第30节
  “我若说是为启霖问,恐怕你就不会说实话了吧。其实这些事情,我并不感兴趣,我只想保住奕王府,仅此而已。”
  不过荣王若是真的反了,云舒全家和皇帝就是一条绳上的蚂蚱。皇上赢了,奕王府便□□华富贵不断,若是输了……那便是死无葬身之地。
  云舒说话的时候,城澄伸手折了串晶莹剔透的葡萄,一颗塞到云舒嘴里,剩下的自个儿开开心心地吃了起来。葡萄皮,要不要吐呢?她看云舒一眼,默默地咽了回去:“我有什么必要骗你呢,我自己都还不够了解他,如何妄下断言。”
  “我知道你不会骗我,但是这事儿谁说的准啊。我只希望如果有一天荣王万一真的坐上那个位子,无论如何,你帮我给奕王府的人,把命留下。”
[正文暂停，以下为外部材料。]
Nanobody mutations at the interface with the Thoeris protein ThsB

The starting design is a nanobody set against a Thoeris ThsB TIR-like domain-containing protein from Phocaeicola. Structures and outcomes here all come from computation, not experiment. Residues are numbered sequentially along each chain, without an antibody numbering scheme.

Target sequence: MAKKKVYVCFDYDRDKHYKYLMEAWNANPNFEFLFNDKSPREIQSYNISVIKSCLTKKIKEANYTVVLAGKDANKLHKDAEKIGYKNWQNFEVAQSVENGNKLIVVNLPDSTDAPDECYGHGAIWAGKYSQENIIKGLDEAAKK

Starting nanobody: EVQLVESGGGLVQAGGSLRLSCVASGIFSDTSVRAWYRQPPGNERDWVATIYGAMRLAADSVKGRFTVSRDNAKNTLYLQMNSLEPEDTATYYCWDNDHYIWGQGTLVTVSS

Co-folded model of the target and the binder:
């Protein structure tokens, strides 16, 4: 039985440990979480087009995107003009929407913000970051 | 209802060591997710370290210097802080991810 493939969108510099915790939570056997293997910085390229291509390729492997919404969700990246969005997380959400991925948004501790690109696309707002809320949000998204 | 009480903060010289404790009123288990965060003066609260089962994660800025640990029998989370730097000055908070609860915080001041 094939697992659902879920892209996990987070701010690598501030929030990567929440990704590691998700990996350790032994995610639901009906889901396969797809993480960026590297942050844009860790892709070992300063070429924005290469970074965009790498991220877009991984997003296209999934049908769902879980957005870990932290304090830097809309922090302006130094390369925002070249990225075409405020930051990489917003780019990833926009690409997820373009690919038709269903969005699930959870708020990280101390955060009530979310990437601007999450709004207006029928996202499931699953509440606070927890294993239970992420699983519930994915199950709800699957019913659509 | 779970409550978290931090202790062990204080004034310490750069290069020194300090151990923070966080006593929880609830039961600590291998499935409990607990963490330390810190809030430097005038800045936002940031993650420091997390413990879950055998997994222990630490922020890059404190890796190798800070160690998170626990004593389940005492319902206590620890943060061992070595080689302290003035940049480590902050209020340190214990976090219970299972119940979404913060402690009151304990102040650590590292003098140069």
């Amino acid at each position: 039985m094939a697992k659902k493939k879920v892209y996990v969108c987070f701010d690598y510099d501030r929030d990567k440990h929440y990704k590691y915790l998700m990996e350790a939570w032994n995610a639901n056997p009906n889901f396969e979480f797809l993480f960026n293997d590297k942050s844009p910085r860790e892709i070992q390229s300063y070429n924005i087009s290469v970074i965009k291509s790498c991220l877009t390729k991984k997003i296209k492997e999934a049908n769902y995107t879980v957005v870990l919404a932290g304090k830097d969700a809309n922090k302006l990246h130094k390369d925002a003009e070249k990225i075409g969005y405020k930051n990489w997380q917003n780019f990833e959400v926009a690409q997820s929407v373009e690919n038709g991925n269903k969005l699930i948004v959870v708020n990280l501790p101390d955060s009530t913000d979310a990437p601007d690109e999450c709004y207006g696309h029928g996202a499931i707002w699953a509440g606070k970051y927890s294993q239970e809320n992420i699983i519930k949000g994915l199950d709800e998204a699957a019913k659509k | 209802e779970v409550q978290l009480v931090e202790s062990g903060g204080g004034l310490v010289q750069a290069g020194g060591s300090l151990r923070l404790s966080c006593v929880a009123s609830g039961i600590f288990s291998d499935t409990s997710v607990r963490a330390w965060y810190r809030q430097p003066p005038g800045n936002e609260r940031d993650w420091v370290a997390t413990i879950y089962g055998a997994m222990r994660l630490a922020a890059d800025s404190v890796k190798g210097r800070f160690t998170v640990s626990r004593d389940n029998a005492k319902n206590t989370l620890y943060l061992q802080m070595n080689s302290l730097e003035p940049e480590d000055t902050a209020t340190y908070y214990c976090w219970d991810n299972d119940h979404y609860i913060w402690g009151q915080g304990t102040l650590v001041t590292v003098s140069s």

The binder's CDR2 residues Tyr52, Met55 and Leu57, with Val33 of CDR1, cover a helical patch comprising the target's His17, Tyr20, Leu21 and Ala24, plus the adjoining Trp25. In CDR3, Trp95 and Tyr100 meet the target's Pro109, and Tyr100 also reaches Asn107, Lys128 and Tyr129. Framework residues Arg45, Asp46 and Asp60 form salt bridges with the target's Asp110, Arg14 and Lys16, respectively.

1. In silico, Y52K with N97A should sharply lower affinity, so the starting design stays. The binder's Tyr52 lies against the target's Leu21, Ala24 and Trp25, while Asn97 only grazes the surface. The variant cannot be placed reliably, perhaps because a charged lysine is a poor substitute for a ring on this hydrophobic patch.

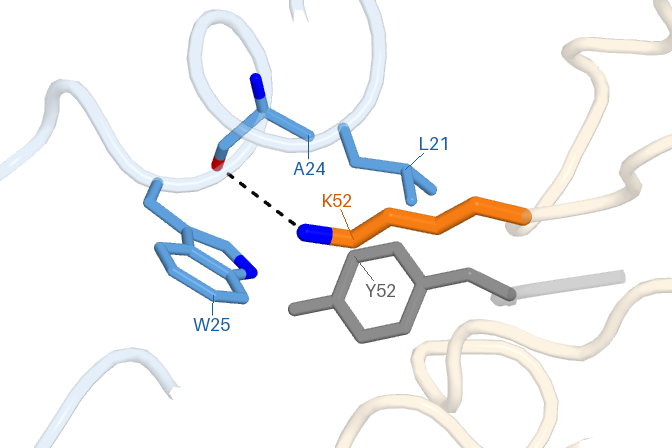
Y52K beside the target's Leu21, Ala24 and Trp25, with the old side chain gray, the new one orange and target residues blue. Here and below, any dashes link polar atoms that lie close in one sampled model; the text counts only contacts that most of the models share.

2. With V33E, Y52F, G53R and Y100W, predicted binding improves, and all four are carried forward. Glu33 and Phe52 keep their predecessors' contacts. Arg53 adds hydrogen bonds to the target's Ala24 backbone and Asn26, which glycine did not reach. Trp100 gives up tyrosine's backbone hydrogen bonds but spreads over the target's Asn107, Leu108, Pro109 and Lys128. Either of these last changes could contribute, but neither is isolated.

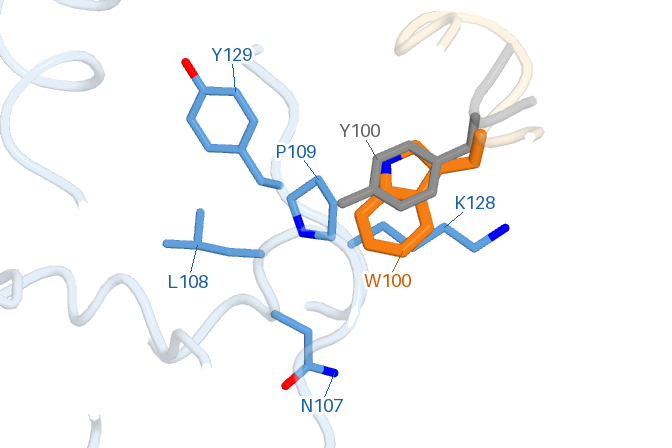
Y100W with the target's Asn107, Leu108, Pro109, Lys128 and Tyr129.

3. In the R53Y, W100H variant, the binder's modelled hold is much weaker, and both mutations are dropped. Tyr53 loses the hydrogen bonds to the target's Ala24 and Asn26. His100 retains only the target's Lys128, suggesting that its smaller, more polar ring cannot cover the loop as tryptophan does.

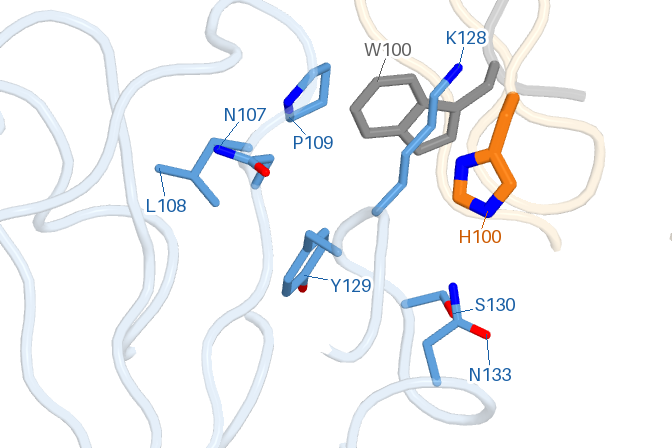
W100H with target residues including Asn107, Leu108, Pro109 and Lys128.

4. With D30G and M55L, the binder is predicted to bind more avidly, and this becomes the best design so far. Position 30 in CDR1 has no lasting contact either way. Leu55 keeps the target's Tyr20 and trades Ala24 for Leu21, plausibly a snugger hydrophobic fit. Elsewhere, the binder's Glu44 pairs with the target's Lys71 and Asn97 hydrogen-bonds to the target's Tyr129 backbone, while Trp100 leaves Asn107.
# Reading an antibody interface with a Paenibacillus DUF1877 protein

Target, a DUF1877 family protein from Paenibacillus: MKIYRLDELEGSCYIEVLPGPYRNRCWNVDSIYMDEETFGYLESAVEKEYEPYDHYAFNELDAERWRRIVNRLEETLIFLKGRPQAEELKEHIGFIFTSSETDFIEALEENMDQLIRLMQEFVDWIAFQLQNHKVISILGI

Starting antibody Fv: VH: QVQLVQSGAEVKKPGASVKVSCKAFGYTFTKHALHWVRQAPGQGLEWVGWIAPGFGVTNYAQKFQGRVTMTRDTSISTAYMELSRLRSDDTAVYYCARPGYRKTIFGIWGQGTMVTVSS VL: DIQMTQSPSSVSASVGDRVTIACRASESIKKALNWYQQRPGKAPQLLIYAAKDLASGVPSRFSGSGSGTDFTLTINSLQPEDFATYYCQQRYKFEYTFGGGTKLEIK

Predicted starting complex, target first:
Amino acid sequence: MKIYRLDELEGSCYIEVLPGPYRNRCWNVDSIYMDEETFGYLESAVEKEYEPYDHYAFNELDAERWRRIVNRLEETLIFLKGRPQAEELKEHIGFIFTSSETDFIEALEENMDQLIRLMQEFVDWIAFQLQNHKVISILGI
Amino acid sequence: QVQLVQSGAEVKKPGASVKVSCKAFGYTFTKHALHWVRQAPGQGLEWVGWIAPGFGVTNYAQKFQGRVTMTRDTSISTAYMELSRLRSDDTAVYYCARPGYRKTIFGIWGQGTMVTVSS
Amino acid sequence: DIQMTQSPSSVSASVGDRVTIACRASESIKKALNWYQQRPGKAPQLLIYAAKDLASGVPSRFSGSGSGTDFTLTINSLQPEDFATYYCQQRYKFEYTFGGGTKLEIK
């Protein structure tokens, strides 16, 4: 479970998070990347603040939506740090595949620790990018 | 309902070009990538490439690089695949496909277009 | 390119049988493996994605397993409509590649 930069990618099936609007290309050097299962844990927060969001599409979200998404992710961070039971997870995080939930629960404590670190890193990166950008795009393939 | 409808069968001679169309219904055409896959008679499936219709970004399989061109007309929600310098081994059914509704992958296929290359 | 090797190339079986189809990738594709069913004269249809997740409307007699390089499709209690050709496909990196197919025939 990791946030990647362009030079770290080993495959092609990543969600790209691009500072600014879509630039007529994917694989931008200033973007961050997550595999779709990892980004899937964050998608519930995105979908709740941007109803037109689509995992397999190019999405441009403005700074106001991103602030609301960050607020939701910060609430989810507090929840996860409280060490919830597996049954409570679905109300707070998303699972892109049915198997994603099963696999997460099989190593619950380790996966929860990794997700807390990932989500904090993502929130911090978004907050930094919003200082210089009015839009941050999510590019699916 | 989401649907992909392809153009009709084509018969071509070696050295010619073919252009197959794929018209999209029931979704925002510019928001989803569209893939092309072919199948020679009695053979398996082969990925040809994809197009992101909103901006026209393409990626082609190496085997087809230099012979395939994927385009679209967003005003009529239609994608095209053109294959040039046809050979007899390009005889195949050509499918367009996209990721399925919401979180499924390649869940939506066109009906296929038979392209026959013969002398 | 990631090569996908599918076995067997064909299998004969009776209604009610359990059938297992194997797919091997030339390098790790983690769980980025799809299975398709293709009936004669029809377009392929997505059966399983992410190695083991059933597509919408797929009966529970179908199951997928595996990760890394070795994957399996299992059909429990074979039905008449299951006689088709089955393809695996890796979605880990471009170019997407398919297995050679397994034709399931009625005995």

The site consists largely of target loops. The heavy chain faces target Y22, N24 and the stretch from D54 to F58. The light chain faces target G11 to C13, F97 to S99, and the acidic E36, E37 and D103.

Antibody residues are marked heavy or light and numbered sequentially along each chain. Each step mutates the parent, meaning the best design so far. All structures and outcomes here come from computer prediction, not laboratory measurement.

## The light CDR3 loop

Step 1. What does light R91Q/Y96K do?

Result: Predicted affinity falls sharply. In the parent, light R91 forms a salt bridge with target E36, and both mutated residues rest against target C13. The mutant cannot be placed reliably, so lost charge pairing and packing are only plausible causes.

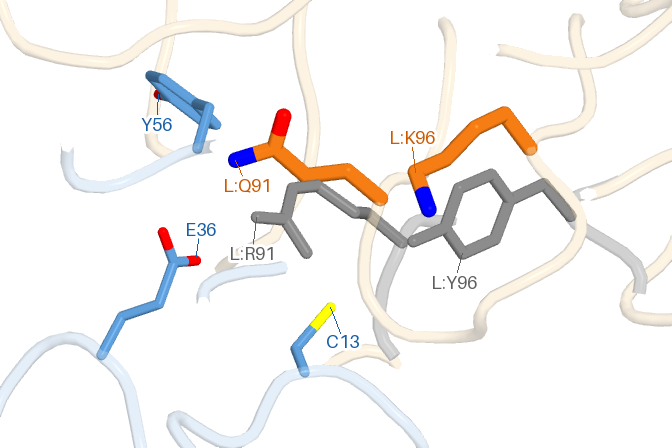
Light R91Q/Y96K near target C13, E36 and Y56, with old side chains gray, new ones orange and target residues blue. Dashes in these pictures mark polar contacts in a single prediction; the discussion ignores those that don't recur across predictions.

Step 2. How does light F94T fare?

  云舒这么说,可真是叫城澄有些为难。她若答应了,岂不是像默认了荣王肯定会反一样。若是不答应,又显得她不够讲义气。不过云舒想这么多,城澄能理解,毕竟这都是事关身家性命的大事,如今的云舒为□□为人母,考虑多些也在情理之中。
  只是城澄忽然发现,自己的心态好像很奇怪,似乎无论荣王成或败,于她自身而言都无关紧要。因为她知道自己的结局会是什么。她不会为了任何人步入后宫那座华美的牢笼。荣王若败,她必生死相随。若是成……他会看在她的面子上,保全云舒一家吗?她不想骗云舒:“我自然愿意保你们奕王府,但你当真觉得,我能左右荣王的决定?”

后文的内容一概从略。